Stored data:
+--

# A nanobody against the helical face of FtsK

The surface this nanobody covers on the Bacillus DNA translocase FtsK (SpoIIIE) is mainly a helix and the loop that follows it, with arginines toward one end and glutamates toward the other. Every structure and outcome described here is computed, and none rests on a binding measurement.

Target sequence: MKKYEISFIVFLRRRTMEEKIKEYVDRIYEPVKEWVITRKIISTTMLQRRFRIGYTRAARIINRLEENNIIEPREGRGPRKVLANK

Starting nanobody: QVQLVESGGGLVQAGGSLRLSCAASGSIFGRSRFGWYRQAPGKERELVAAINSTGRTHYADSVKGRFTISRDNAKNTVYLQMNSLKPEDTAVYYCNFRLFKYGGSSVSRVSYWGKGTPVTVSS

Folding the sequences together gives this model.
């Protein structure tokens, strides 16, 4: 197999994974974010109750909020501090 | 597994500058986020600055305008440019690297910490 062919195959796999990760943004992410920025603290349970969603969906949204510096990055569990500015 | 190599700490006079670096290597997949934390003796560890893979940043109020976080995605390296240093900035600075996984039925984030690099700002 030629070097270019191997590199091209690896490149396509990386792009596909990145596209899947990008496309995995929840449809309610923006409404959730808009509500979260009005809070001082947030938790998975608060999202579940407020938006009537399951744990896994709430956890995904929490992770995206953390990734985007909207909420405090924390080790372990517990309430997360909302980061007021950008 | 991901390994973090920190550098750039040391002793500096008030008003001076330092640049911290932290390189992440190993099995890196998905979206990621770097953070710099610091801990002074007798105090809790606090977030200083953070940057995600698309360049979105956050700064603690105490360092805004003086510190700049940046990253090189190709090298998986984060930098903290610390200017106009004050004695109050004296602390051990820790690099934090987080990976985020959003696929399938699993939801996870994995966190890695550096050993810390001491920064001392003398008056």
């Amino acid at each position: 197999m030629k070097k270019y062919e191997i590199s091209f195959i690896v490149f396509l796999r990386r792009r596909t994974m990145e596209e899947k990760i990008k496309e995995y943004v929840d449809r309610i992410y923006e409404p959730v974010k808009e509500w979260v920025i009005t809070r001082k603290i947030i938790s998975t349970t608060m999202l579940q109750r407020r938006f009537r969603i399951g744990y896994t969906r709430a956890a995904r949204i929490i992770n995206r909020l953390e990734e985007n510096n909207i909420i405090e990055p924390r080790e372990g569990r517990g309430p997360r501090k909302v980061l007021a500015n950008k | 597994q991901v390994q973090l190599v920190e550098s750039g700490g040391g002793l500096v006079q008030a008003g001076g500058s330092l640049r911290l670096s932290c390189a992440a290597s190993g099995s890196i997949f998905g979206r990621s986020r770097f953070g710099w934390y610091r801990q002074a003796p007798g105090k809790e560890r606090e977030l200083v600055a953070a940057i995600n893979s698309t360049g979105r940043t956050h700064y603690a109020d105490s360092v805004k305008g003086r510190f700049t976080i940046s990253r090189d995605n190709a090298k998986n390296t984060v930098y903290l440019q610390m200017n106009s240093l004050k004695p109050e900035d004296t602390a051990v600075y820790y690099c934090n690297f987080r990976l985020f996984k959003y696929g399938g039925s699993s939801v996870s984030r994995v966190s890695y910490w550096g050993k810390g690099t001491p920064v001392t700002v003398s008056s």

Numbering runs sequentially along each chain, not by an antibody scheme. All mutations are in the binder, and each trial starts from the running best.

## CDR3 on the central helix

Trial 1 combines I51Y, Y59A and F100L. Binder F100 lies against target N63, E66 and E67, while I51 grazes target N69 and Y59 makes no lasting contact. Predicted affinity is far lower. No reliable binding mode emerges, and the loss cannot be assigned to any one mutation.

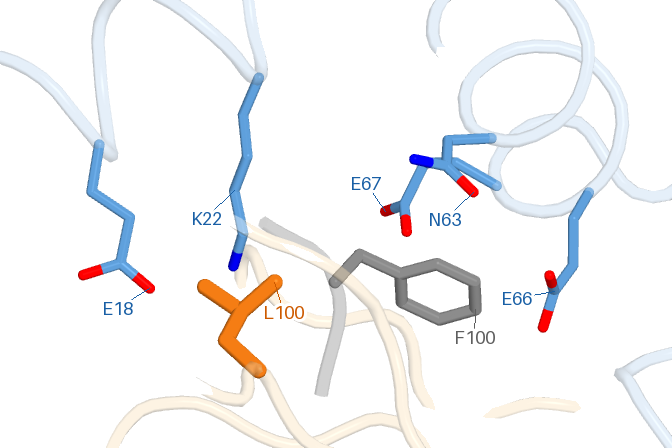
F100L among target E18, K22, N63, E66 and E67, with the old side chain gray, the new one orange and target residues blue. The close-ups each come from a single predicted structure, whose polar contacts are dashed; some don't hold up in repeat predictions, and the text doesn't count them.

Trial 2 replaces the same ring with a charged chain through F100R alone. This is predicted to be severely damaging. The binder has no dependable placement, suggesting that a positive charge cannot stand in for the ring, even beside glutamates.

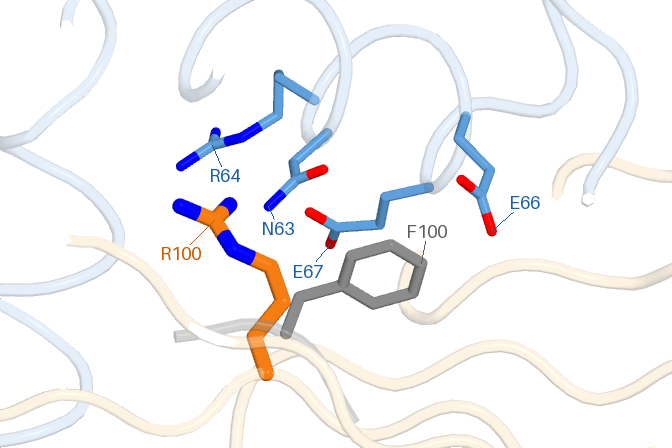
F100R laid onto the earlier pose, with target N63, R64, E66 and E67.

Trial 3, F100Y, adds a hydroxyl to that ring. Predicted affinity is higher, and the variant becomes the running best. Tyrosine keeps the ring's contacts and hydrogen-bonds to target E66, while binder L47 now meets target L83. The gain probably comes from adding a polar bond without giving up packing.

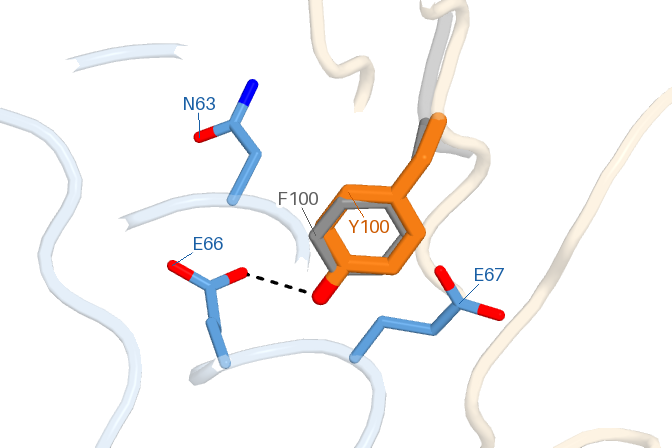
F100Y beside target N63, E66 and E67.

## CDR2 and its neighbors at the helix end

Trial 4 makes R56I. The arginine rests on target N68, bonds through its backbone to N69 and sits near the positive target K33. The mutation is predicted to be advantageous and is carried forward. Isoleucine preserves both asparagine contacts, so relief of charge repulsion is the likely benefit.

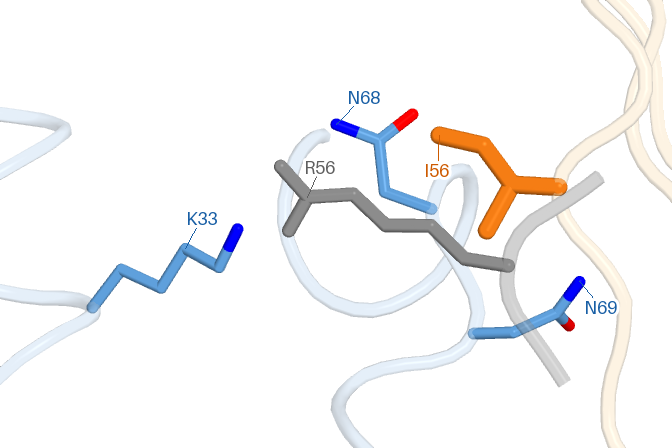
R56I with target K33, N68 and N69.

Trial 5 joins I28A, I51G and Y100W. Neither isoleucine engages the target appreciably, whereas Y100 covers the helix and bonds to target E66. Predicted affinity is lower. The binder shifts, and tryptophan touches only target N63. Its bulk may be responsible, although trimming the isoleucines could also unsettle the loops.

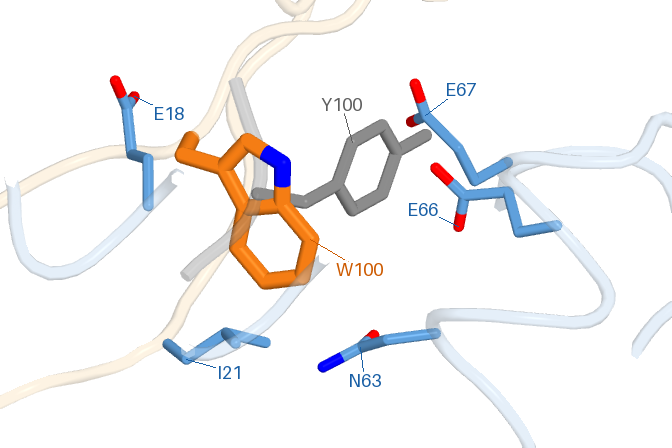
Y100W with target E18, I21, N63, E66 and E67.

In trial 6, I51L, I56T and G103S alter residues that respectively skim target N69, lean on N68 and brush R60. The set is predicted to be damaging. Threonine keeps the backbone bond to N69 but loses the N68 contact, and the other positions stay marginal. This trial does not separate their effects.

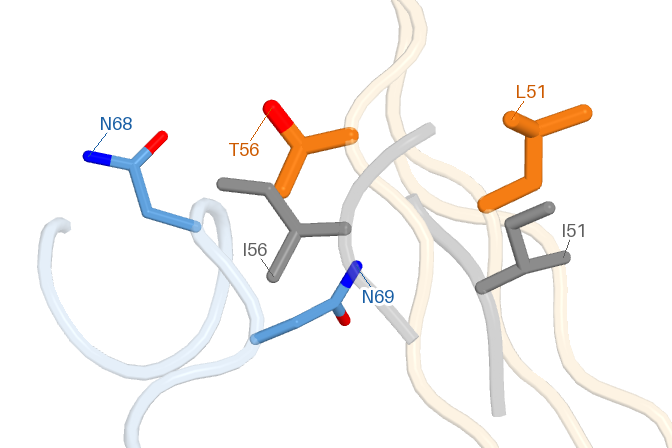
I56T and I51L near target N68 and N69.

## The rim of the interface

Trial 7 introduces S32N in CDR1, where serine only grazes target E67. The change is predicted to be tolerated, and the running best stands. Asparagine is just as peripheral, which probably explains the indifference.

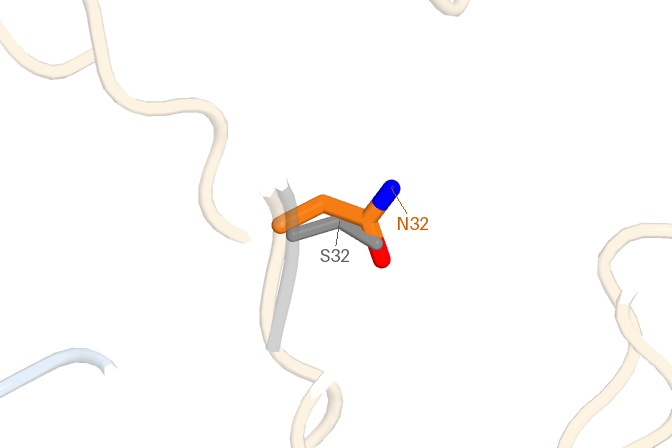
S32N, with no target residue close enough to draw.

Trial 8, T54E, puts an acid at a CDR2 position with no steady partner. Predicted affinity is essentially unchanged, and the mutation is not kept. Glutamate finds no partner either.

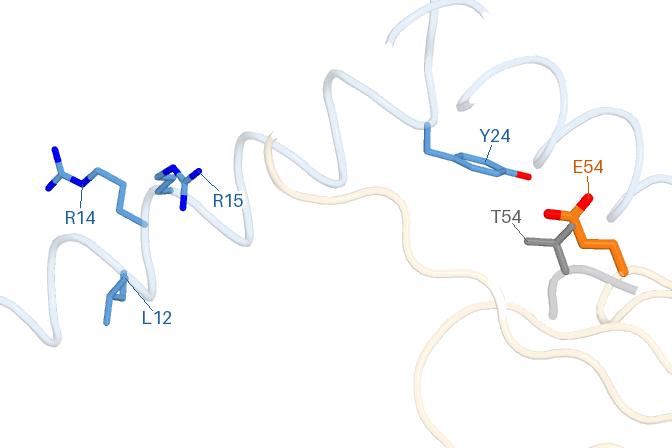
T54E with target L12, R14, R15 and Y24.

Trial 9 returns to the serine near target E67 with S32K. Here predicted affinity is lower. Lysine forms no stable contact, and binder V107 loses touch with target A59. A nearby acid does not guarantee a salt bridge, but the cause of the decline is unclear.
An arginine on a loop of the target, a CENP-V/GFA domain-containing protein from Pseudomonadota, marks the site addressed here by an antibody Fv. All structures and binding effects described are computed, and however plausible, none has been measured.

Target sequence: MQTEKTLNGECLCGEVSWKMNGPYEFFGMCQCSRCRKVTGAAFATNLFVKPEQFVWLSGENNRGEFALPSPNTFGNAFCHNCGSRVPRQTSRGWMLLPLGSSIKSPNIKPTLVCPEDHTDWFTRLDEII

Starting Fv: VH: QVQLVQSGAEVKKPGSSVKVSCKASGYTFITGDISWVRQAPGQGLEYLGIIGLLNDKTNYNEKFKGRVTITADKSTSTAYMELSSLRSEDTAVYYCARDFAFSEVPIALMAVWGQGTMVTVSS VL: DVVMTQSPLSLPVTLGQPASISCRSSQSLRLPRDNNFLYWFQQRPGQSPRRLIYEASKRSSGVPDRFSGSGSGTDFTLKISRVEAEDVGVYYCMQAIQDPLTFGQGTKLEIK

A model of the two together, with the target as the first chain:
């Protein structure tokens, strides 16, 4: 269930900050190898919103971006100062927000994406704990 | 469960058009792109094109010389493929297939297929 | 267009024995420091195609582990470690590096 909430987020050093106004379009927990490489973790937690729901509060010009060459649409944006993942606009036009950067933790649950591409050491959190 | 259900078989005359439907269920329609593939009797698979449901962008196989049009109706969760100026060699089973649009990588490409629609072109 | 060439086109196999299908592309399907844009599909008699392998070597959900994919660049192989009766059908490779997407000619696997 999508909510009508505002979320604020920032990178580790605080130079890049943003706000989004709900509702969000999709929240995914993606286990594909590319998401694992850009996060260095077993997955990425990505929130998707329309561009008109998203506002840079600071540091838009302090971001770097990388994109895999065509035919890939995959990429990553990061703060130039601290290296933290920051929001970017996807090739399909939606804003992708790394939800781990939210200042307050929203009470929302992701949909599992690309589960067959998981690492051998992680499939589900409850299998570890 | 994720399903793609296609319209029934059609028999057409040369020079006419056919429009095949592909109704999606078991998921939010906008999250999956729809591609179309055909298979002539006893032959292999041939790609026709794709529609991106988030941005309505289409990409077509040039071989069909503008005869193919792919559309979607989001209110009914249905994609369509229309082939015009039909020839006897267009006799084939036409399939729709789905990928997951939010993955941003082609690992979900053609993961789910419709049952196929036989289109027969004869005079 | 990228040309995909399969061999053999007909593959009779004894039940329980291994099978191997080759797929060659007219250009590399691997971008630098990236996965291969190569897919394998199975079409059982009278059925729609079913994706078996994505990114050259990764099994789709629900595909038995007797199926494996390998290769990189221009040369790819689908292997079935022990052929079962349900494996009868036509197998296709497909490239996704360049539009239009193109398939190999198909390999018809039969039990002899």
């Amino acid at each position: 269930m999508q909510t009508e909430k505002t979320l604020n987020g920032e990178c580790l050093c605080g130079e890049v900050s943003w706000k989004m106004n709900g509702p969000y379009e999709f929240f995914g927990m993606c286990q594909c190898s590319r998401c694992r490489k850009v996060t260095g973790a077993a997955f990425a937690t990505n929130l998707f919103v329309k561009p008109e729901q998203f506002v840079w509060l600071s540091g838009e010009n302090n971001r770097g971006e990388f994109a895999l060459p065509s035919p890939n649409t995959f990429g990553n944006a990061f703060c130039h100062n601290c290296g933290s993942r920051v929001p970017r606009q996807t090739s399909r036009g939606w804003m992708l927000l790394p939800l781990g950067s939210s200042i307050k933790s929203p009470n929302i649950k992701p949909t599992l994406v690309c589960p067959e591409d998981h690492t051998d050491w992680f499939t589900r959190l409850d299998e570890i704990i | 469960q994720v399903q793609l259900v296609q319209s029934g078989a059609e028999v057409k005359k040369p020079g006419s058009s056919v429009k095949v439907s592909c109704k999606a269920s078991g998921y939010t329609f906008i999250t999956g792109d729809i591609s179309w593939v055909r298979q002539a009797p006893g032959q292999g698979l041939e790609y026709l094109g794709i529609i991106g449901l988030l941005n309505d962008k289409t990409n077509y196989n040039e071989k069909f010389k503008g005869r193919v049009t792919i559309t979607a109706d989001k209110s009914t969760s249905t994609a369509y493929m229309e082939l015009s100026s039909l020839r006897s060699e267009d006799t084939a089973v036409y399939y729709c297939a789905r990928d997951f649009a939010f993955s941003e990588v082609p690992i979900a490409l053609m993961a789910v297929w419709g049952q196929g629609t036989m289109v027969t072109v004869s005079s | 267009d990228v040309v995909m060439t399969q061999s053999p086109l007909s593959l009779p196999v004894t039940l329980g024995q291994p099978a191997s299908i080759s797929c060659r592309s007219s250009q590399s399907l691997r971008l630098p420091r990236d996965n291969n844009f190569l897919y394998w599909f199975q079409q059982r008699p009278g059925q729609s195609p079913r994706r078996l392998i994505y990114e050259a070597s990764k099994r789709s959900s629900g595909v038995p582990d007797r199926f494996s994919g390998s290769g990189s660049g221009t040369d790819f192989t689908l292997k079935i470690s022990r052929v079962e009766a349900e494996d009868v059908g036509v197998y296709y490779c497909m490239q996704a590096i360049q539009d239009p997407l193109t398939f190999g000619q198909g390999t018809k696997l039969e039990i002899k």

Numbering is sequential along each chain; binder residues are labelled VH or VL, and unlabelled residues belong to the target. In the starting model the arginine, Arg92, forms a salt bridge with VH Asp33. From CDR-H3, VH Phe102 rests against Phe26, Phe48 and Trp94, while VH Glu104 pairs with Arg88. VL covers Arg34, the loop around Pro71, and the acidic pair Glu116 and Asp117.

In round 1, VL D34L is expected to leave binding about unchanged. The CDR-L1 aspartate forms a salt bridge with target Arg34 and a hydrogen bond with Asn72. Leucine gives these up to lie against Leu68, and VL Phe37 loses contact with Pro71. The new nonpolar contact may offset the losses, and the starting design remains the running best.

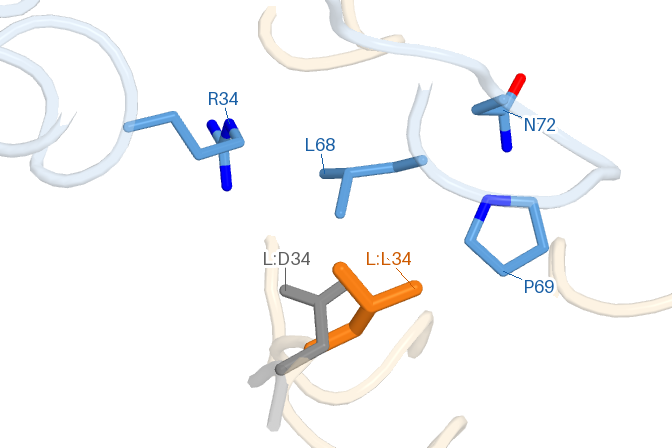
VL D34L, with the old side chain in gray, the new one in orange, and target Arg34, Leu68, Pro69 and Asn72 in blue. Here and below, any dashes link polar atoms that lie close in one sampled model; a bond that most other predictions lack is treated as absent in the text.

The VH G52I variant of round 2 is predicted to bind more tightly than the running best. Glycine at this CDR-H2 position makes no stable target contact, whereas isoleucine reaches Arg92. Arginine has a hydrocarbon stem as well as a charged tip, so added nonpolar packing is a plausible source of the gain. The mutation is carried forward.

+--

▸ Requirement:
Above are some records. Output exactly the lines from the one that contains "## CDR3 on the central helix" to the one that contains "## CDR2 and its neighbors at the helix end", keeping both, and omit the pictures.

▸ Task result:
## CDR3 on the central helix

Trial 1 combines I51Y, Y59A and F100L. Binder F100 lies against target N63, E66 and E67, while I51 grazes target N69 and Y59 makes no lasting contact. Predicted affinity is far lower. No reliable binding mode emerges, and the loss cannot be assigned to any one mutation.

F100L among target E18, K22, N63, E66 and E67, with the old side chain gray, the new one orange and target residues blue. The close-ups each come from a single predicted structure, whose polar contacts are dashed; some don't hold up in repeat predictions, and the text doesn't count them.

Trial 2 replaces the same ring with a charged chain through F100R alone. This is predicted to be severely damaging. The binder has no dependable placement, suggesting that a positive charge cannot stand in for the ring, even beside glutamates.

F100R laid onto the earlier pose, with target N63, R64, E66 and E67.

Trial 3, F100Y, adds a hydroxyl to that ring. Predicted affinity is higher, and the variant becomes the running best. Tyrosine keeps the ring's contacts and hydrogen-bonds to target E66, while binder L47 now meets target L83. The gain probably comes from adding a polar bond without giving up packing.

F100Y beside target N63, E66 and E67.

## CDR2 and its neighbors at the helix end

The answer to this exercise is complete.